Les types de risque possible en Duflot
Il existe plusieurs cas qui ne jouent pas en faveur de l’investisseur lors de la mise en location d’un logement. Ainsi en est-il :
- du non-paiement des loyers du locataire pour plusieurs mois. Cette situation est assez désagréable pour le locataire car la plupart des cas, les loyers sont souvent la contrepartie d’un emprunt.
- de la vacance locative, pour une durée indéterminée des fois.
- de l’absence du premier locataire, or avec la loi Duflot, il est impératif de mettre le bien en location dans les douze mois suivant la mise en location du bien.
- des dommages possibles causés par les locataires à leurs départs.
- des dépenses liées aux procédures d’expulsion.
Conseils pour lutter efficacement contre les loyers impayés en Duflot
Il existe plusieurs moyens pour garantir ses loyers en loi Duflot.
Bien choisir son bien
La première chose à faire est de prévoir les impayés.

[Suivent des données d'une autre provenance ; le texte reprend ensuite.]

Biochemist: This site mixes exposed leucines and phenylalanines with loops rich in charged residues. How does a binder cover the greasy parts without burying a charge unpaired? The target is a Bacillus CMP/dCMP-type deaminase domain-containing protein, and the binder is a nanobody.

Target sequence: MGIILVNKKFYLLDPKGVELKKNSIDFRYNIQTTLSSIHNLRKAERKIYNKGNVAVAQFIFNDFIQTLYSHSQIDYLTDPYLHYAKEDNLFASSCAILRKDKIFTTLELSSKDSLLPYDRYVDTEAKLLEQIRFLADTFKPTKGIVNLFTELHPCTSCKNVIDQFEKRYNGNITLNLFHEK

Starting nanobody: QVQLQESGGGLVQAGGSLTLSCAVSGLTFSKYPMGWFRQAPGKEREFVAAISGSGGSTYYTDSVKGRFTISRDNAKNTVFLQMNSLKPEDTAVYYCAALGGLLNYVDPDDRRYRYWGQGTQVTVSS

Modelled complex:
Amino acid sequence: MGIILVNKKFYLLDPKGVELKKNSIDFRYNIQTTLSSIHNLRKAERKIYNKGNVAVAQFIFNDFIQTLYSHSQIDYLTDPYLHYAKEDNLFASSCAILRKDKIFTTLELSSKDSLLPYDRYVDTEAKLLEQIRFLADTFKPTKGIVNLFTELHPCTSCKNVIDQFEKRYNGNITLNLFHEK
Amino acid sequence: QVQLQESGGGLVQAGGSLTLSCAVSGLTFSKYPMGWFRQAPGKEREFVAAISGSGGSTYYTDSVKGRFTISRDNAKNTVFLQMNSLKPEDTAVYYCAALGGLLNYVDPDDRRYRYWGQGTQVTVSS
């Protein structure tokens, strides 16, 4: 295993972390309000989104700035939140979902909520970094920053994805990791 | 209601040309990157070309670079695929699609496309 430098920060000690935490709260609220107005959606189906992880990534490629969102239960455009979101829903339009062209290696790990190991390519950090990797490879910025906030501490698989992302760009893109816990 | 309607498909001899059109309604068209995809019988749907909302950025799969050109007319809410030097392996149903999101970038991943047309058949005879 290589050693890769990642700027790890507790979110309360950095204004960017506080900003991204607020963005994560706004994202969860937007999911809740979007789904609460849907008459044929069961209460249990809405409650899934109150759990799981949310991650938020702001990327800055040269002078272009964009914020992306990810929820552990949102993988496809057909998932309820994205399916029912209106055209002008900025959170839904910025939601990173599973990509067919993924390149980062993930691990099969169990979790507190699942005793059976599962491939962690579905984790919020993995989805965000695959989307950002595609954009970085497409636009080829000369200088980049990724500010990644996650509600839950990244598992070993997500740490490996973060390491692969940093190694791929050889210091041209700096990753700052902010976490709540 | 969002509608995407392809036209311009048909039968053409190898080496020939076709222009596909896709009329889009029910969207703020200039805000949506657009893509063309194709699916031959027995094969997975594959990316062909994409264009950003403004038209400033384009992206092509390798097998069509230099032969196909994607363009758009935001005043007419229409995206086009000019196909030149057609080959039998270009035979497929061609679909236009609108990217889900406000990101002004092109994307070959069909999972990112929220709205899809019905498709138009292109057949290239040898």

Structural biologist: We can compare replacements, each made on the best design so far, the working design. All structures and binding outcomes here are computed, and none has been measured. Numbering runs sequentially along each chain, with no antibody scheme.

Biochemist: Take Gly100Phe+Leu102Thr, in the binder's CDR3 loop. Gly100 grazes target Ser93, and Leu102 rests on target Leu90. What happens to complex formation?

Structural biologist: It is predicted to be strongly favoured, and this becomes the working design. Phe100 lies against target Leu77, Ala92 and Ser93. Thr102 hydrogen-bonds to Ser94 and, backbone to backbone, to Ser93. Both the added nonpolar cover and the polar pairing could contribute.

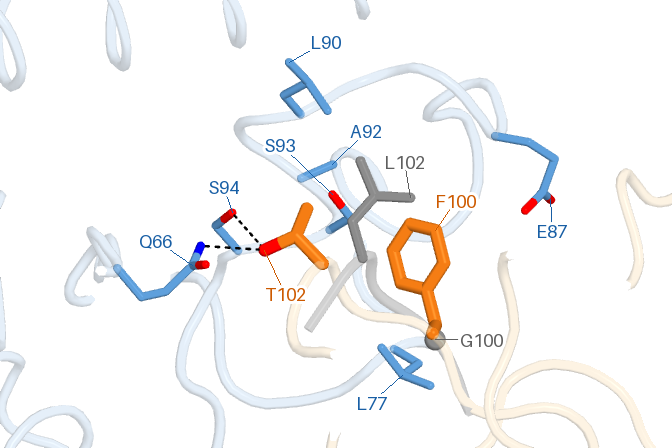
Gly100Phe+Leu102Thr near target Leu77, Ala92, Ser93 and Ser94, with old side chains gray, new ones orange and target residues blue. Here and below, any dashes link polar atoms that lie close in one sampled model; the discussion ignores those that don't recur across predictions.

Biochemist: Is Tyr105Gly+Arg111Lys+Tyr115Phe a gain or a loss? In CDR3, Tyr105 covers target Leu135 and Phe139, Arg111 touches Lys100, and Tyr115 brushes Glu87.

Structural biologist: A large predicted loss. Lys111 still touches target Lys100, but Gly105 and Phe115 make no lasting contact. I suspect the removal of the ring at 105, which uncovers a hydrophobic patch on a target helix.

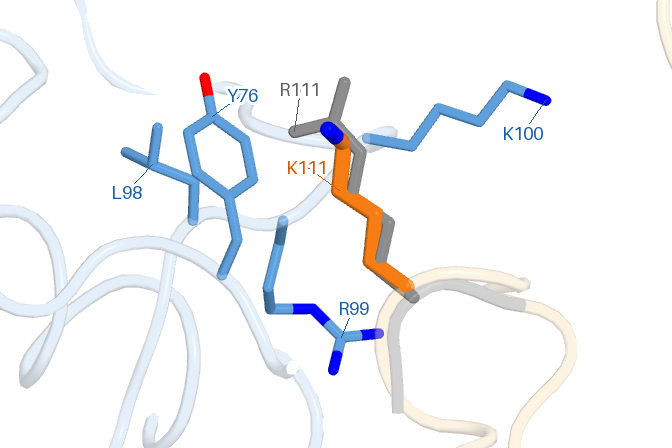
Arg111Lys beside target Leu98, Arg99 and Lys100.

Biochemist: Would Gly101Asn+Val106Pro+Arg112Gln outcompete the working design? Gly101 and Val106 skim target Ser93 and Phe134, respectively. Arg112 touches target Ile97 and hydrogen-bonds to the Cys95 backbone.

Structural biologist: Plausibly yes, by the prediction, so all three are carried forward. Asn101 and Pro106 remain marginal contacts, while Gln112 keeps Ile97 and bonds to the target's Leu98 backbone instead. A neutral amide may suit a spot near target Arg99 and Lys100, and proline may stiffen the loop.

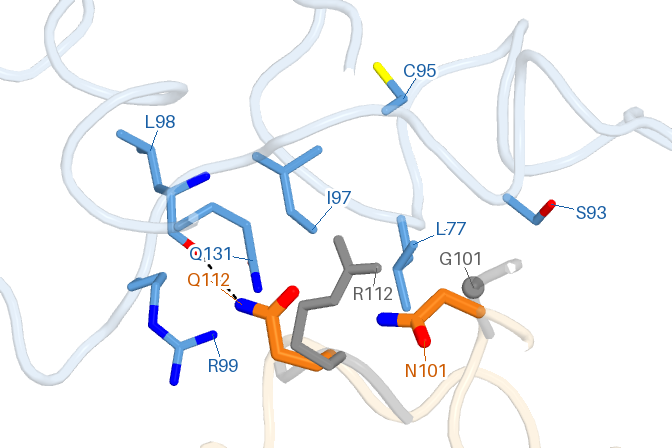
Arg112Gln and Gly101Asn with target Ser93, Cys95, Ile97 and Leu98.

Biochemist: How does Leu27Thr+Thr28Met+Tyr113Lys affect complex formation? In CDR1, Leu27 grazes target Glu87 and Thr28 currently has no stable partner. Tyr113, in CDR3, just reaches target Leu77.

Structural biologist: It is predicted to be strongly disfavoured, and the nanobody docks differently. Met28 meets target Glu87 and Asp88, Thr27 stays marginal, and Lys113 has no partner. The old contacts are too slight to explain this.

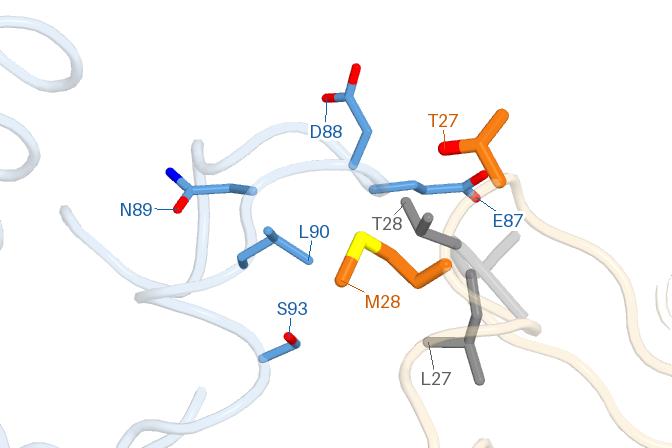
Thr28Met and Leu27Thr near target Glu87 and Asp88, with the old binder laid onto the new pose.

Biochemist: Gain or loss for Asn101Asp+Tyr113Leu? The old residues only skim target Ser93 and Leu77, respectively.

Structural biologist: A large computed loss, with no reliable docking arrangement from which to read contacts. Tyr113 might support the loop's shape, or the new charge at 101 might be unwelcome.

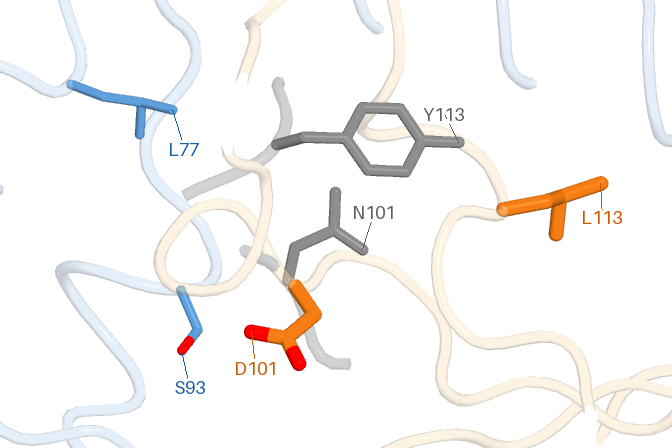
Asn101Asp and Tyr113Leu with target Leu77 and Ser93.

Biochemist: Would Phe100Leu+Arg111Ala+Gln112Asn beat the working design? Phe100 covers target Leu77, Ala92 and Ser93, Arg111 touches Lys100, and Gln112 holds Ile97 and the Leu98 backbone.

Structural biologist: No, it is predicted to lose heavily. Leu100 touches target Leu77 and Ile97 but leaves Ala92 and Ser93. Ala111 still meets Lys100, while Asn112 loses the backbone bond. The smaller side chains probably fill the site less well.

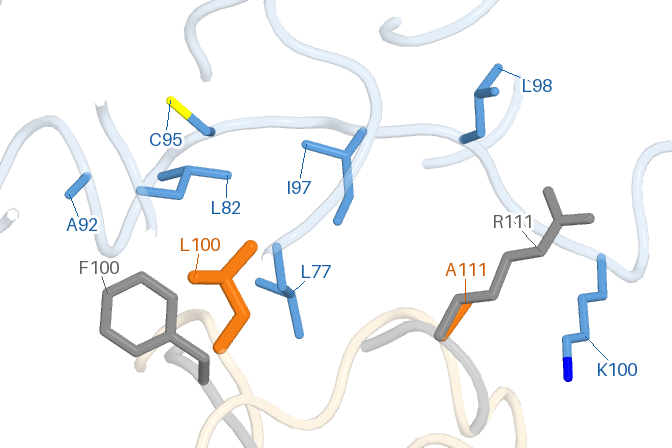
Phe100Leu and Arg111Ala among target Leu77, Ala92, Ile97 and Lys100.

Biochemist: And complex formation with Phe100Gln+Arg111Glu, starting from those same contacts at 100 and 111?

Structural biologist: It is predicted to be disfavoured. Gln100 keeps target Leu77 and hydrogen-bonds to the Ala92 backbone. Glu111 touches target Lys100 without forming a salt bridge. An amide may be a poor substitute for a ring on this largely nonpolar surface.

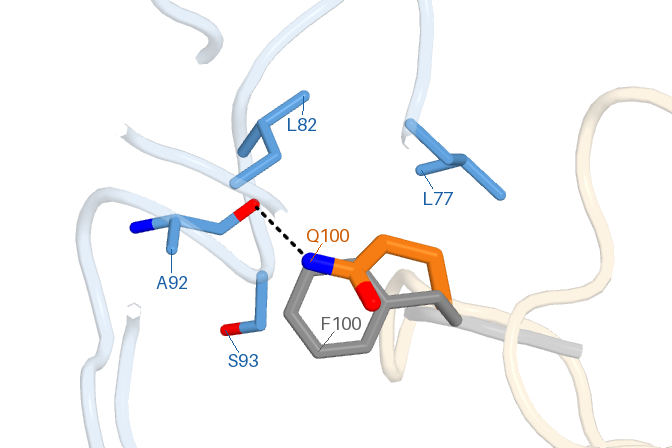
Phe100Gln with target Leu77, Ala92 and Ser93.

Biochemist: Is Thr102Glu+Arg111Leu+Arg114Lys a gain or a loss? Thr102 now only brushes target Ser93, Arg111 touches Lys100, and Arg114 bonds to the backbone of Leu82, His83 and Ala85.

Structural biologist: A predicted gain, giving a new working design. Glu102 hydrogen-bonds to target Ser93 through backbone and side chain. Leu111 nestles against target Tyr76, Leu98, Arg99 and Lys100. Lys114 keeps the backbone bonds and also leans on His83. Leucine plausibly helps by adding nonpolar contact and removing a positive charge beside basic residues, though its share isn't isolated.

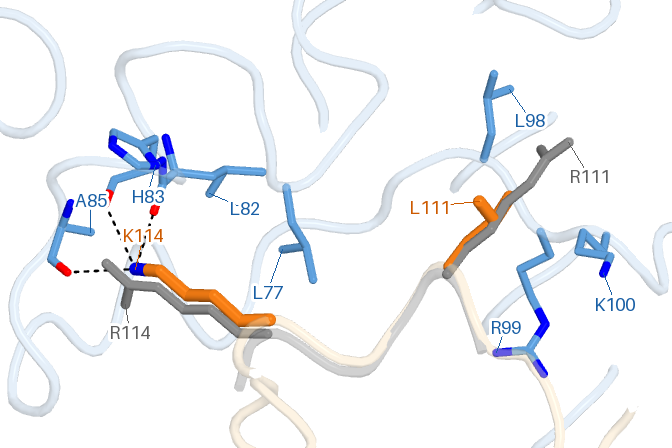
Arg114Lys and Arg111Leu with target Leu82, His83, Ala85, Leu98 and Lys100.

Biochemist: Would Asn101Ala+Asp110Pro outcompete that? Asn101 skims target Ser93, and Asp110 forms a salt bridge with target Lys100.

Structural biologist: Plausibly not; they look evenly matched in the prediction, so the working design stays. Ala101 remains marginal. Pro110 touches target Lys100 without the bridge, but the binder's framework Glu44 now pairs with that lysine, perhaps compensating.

Pour ce faire, il faut bien choisir l’emplacement du logement. En effet, un bien situé dans une zone ou un quartier en développement, un bien, se trouvant à proximité des commodités, ne risque pas de ne pas trouver des locataires. Outre cela, en loi Duflot, le principe est de respecter un plafonnement des loyers. Cette exigence est avantageuse pour l’investisseur, car pratiquement, en suivant ces plafonds, les biens sous la loi Duflot ont un loyer plus inférieur (20 %) à celui pratiqué sur le marché.
Souscrire à des assurances
Contre les loyers impayés, l’investisseur peut souscrire à une assurance chez les assureurs privés ou auprès de l’Etat. Les assurances privées offrent souvent la garantie de base qui renferme les loyers impayés, les dégradations des logements et les dégradations immobilières. Ce type d’assurance est souvent facturé aux environs de 2 % du loyer (toutes charges comprises). Depuis 2007, il est également de possible de se faire rembourser contre les loyers non dus par les locataires par l’’intermédiaire de l’Etat. Ceci peut se faire par la souscription à une Garantie Loyer Impayé (GLI). En principe, ce dernier prend en charge les impayés, les dégradations des logements après une mise en location et enfin, les charges liées à une éventuelle poursuite en justice des locataires. Le coût de ce type d’assurance varie entre 2 et 2,5 % du loyer, charges comprises.
Pour lutter contre les vacances locatives, l’investisseur peut également souscrire à une couverture en ce sens. Le coût de ce dernier varie également entre 2 et 2,5 %. Toutefois, il est à remarquer que ce type d’assurance n’est pas compatible avec une souscription à une GLI.